Work item. Which lines of the records below contain the word "site"? Report each of them in full.
Start of Data supplied
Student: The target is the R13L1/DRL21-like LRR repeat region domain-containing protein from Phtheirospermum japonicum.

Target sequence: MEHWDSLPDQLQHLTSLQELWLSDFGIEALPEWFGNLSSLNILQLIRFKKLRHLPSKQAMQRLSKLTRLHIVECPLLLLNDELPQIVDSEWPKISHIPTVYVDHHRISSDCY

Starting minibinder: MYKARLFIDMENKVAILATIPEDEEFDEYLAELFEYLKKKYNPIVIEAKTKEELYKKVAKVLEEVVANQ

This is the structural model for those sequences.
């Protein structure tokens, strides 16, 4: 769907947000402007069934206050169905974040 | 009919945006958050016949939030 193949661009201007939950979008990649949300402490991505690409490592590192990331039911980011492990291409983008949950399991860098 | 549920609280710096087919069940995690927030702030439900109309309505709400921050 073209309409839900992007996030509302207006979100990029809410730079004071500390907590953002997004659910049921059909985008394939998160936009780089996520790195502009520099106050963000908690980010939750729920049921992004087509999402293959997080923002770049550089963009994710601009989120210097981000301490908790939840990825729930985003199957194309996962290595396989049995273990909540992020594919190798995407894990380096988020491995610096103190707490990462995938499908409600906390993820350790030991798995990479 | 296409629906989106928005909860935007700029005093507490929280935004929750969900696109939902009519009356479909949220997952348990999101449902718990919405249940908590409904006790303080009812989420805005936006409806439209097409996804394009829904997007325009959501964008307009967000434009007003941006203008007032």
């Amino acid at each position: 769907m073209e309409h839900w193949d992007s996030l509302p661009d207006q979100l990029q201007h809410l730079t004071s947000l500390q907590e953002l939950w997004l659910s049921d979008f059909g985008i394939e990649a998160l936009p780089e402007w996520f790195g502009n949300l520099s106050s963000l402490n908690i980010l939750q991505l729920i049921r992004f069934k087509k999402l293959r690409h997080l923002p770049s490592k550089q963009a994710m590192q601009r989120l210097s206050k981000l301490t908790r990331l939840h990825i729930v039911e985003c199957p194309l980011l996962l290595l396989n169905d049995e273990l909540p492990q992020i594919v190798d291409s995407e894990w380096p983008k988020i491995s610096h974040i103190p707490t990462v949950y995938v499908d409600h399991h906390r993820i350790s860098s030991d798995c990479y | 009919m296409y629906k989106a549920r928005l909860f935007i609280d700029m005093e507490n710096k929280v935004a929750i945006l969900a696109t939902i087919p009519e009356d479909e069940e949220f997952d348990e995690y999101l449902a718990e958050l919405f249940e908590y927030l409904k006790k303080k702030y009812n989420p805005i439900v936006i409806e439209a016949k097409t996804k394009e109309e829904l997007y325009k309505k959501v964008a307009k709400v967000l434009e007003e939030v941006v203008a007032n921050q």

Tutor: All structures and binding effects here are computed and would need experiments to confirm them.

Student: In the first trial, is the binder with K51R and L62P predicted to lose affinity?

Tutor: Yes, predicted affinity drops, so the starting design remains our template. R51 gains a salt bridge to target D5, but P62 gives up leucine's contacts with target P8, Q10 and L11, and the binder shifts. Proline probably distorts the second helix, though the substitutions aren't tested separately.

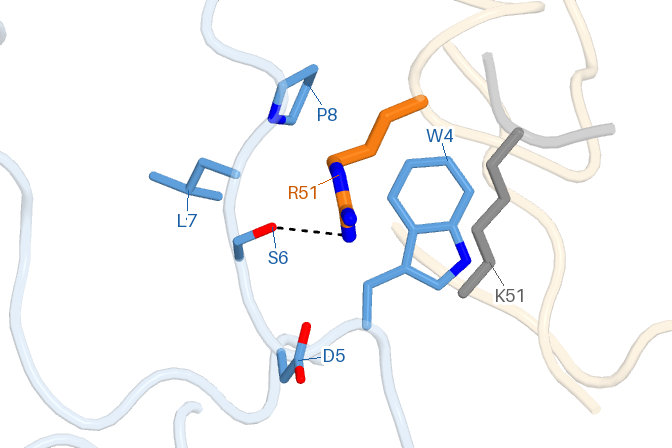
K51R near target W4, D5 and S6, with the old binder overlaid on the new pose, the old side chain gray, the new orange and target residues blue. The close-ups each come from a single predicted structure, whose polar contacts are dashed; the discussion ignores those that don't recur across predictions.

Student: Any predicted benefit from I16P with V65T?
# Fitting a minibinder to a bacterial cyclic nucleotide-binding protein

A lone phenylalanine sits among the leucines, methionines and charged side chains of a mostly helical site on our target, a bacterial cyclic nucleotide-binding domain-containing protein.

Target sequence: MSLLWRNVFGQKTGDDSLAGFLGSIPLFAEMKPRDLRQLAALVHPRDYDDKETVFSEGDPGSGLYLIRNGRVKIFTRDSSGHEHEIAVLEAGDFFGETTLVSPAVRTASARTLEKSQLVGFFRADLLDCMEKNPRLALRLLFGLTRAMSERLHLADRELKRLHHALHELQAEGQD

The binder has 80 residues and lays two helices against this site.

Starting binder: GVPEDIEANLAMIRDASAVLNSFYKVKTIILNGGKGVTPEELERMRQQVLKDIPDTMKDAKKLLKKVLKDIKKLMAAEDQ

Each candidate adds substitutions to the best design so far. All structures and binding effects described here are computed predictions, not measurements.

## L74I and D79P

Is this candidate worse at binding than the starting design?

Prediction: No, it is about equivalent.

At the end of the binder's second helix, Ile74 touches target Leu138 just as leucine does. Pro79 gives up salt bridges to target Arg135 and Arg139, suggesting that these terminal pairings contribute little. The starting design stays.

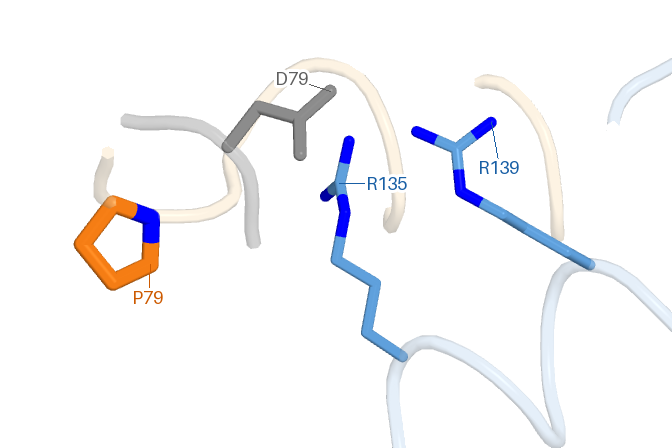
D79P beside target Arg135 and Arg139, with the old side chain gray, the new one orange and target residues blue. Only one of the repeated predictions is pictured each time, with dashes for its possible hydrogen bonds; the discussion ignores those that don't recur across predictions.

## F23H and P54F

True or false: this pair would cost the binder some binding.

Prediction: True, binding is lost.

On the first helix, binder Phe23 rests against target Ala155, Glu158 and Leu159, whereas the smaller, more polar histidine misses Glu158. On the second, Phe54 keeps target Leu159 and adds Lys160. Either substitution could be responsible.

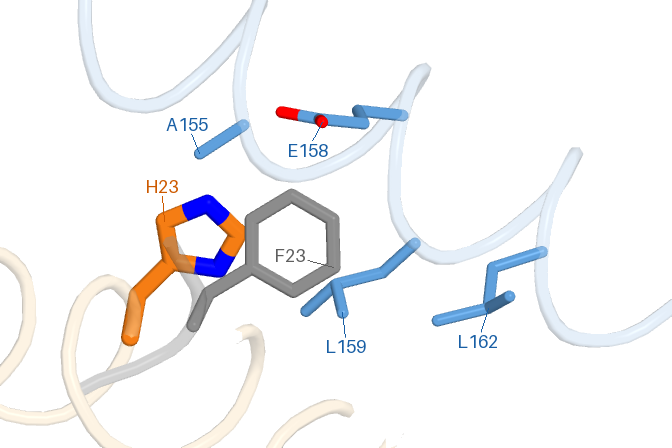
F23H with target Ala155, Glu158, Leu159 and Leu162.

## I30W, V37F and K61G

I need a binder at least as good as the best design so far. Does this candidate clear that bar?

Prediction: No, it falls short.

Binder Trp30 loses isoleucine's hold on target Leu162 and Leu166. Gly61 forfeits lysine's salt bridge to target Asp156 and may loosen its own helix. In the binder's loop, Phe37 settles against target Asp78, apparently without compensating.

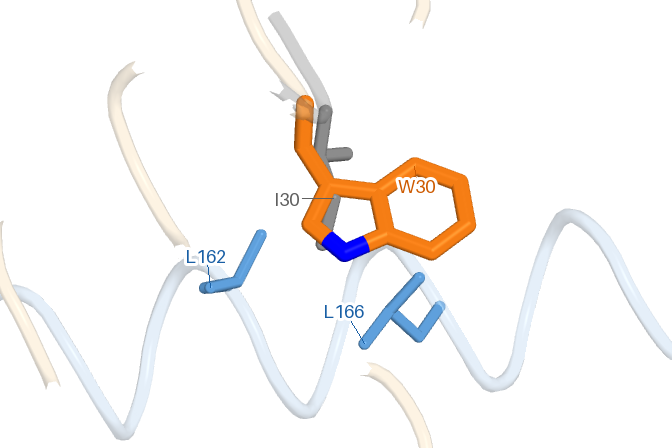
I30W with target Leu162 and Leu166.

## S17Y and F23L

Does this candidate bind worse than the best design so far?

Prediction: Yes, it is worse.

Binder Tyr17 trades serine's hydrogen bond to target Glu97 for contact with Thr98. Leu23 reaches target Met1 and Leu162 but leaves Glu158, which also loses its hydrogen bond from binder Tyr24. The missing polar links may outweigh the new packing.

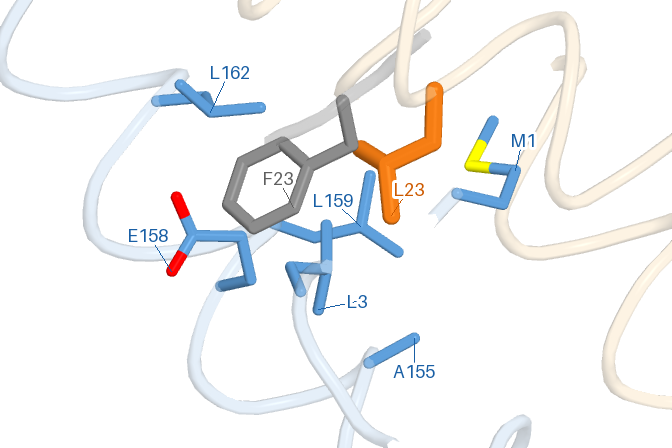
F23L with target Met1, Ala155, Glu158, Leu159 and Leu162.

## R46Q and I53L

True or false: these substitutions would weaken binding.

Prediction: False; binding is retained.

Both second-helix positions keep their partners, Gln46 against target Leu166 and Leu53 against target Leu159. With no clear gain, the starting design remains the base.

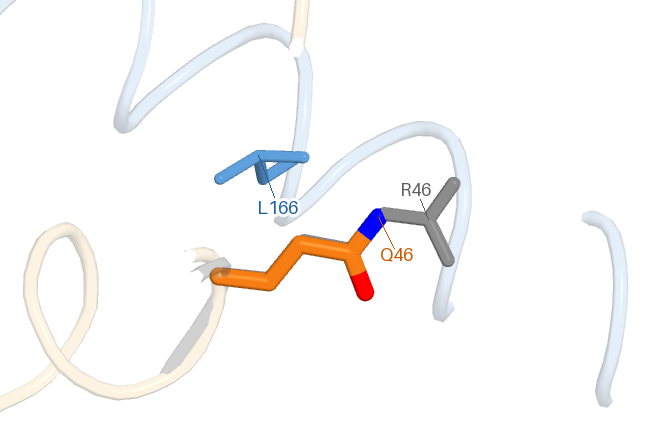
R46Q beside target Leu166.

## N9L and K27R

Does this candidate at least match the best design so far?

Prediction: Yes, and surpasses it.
End of Data supplied
Answer section.
A lone phenylalanine sits among the leucines, methionines and charged side chains of a mostly helical site on our target, a bacterial cyclic nucleotide-binding domain-containing protein.
The binder has 80 residues and lays two helices against this site.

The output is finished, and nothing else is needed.